5. In a vacuum the charge is transferred by the electrons moving from a heated electrode (cathode) to cold (anode). Consider that when the diode straightens, the cathode is negative concerning the anode, but rather general wire to which a conclusion of a secondary winding of the transformer opposite to the anode is attached, the cathode is charged positively. There is no contradiction here if to consider existence of voltage drop on any diode (both vacuum, and semiconductor).

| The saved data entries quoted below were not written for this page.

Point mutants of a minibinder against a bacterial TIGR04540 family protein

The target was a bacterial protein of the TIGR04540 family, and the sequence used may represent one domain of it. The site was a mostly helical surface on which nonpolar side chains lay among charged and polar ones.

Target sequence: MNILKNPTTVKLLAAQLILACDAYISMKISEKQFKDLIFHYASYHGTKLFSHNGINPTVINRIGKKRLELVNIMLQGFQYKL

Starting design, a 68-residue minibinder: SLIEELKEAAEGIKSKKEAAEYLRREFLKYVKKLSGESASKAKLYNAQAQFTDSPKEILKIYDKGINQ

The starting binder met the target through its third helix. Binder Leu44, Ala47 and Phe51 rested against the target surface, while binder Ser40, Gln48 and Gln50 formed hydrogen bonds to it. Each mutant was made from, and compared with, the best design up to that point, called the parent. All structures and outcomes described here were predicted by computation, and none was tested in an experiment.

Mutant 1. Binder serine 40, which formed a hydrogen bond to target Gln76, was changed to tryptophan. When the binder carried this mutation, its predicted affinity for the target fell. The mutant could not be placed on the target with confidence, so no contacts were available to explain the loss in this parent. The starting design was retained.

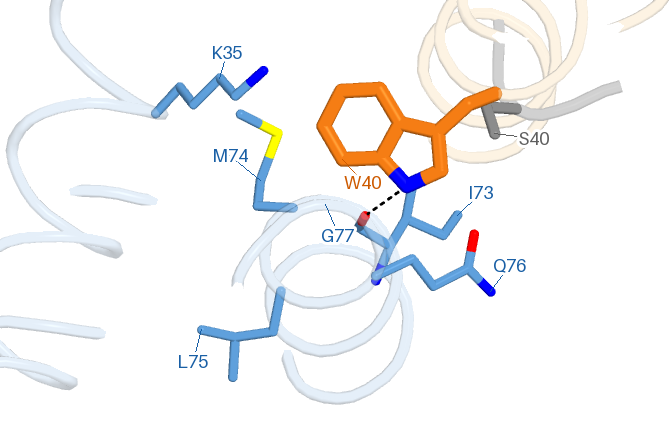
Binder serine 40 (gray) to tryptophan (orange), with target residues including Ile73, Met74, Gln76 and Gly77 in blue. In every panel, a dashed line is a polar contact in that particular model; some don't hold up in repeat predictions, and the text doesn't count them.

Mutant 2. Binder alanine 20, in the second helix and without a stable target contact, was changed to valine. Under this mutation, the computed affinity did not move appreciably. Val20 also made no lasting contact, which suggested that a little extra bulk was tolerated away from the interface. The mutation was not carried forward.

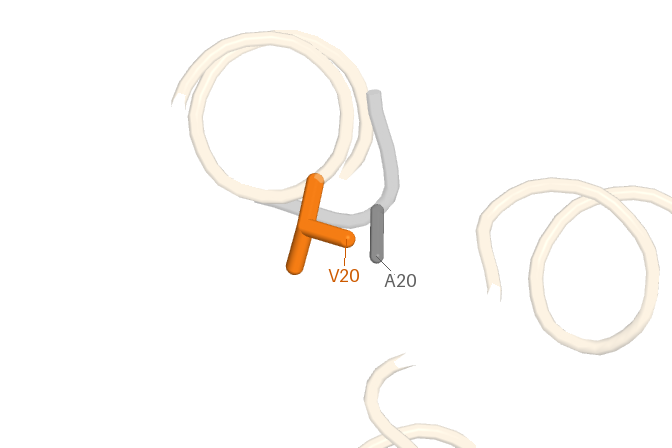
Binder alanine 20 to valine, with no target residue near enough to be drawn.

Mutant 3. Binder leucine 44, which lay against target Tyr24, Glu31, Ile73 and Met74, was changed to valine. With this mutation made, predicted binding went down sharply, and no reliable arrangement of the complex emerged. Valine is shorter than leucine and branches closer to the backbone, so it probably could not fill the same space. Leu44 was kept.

6. In gases the charge is transferred by positive ions. In them consider a direction of movement of charges opposite to the direction of their movement in metals, nonmetallic firm conductors, a vacuum and also semiconductors with electronic conductivity, and similar to the direction of their movement in semiconductors with hole conductivity. Jonah it is much heavier than electrons why gas-discharge devices have high lag effect. Ionic devices with symmetric electrodes have no unilateral conductivity, and with asymmetrical - have it in the certain range of potential differences.
7. In liquids the charge is always transferred by heavy ions. Depending on composition of electrolyte, they can be both negative, and positive. In the first case consider them behaving similar to electrons, and in the second - to similarly positive ions in gases or to holes in semiconductors.
8. At the indication of the direction of current in the electric circuit irrespective of where charged particles actually move, consider them moving in a source from a negative pole to positive, and in an external chain - from positive to negative. The specified direction is considered conditional, and it is accepted before opening of the structure of atom.